Many student loan borrowers are now stopping their monthly payments. The number of people doing this has increased a lot. More than a quarter of the 40 million federal student loan borrowers paused their payments in the third quarter of 2025. This is more than double compared to the same time in 2024.
Ways to Pause Your Payments
The U.S. Department of Education gives two main ways to stop payments: deferment and forbearance. Both options let you pause payments if you cannot pay. But they have different rules about interest and time limits.
Why Pausing Payments Can Help
Stopping your payments for some time can prevent bigger problems. If you miss payments, your credit score may drop. The government can also take your wages or tax refunds. Extra collection costs may also be added to your loan.
If you are struggling to pay, you should ask about these options. You can contact the Education Department or your loan servicer to apply.
Deferment May Stop Interest
The main difference between deferment and forbearance is interest. In deferment, some loans do not gain interest. If you have subsidized Direct Loans, the government often does not charge interest during deferment.
Here are some types of deferment:
Type of Deferment | Who Can Get It | Interest Charged? | Limit |
Rehabilitation Training | People in training or treatment | No (if subsidized loans) | Varies |
Cancer Treatment | Cancer patients in treatment | No (for all loan types) | During treatment |
Unemployment | People without a job | No (if subsidized loans) | 3 years |
Economic Hardship | Low income or public assistance | No (if subsidized loans) | 3 years |
The number of people in economic hardship deferment rose from 50,000 in 2024 to 100,000 in 2025.
Forbearance Can Be Expensive
Forbearance usually adds interest on all loans. This means your total debt can grow. On average, a borrower with $39,000 in debt at 6.7% interest can add about $219 each month in forbearance.
Forbearance can still be better than missing payments or defaulting. But it is not free. Right now, borrowers can use general forbearance for up to three years. From July 1, 2027, this limit will change to nine months every 24 months.
Not a Long-Term Solution
Deferment and forbearance are only short-term fixes. They do not remove debt. They only give you time.

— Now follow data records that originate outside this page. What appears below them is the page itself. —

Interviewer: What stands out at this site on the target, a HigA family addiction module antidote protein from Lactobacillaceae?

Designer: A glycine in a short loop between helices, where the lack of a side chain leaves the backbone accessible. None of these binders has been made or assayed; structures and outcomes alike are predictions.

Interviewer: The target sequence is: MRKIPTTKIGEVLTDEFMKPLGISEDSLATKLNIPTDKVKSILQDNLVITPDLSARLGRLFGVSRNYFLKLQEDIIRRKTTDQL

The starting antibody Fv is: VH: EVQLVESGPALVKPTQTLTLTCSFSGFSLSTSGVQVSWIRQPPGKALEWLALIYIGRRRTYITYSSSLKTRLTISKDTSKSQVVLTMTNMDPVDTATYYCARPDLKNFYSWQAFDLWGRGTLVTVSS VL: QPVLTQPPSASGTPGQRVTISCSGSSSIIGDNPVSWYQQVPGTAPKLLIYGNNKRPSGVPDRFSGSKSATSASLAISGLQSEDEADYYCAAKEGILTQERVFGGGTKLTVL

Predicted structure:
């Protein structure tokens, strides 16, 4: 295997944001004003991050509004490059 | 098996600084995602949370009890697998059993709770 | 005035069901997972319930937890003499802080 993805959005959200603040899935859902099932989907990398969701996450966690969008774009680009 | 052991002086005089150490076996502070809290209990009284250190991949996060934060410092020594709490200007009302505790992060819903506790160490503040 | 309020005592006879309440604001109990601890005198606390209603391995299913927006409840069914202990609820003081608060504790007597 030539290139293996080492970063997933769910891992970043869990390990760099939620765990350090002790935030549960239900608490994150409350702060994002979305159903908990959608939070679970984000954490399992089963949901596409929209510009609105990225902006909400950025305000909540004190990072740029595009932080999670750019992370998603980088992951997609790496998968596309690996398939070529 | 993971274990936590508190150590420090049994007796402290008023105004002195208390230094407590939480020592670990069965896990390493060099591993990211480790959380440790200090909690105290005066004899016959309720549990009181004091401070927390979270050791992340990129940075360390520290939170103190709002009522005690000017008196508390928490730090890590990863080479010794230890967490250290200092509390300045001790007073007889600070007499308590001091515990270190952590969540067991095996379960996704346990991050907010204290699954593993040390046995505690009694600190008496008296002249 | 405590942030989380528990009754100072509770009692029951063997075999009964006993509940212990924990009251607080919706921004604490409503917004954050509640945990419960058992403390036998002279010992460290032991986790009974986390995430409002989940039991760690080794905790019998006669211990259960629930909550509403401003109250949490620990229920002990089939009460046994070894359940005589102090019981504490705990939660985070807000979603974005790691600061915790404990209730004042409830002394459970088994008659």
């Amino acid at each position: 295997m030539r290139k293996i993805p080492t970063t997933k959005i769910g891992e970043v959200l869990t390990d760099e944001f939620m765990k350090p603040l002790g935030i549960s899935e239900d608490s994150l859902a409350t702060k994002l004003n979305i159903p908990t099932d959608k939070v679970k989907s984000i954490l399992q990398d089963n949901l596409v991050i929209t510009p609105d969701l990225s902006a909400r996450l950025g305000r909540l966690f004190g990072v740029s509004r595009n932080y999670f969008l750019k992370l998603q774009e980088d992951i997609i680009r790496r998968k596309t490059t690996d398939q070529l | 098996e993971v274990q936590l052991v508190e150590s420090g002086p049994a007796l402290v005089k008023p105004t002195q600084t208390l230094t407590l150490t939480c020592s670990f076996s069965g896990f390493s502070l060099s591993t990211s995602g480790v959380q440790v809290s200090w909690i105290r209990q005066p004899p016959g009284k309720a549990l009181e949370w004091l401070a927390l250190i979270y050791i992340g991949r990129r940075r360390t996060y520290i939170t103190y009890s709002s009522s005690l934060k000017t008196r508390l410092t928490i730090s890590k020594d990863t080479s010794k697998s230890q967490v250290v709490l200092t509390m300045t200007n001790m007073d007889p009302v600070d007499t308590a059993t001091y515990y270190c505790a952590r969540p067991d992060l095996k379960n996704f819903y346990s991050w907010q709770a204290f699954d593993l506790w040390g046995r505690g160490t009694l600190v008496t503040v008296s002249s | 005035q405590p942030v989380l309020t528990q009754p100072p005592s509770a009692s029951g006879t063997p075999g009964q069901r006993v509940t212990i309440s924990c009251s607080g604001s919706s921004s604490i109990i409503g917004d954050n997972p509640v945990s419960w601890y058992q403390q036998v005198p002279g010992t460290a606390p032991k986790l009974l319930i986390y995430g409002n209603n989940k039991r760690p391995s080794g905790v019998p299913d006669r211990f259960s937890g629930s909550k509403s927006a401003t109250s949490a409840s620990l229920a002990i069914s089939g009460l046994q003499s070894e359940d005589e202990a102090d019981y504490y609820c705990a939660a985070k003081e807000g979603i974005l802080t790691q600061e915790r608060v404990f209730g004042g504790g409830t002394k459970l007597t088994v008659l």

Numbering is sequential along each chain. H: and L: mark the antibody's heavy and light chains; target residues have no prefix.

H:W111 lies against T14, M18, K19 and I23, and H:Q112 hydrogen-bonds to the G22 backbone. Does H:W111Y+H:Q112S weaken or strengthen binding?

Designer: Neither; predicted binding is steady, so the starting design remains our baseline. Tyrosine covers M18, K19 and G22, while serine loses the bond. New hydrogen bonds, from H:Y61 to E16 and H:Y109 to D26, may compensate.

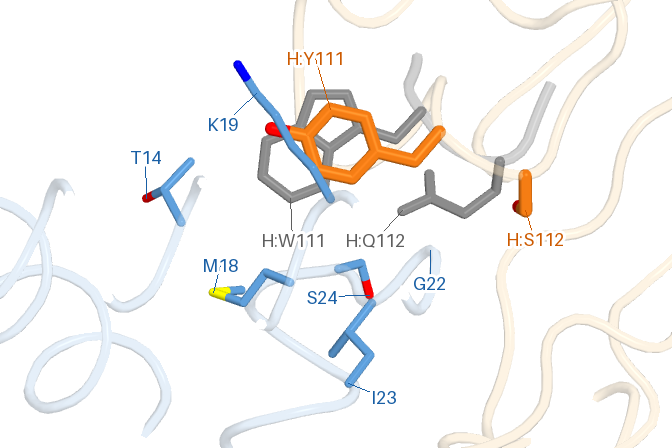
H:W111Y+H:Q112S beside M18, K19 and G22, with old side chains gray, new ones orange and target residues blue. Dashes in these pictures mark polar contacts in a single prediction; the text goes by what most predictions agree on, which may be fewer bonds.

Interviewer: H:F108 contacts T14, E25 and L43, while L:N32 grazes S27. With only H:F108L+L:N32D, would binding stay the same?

A better way is to find a repayment plan you can afford. Income-driven repayment (IDR) plans can make your monthly bill very low, even $0 in some cases. IDR also counts toward loan forgiveness. Pausing payments for too long delays that progress.
FAQs
How long can I pause payments?
Usually up to three years, but rules may change in 2027.
Does deferment always stop interest?
No, only some loans like subsidized loans.
Is forbearance bad?
It adds interest, but better than default.
Can I still get forgiveness if I pause?
Yes, but pausing may slow progress.
Who should I contact to pause payments?
Your loan servicer or the Education Department.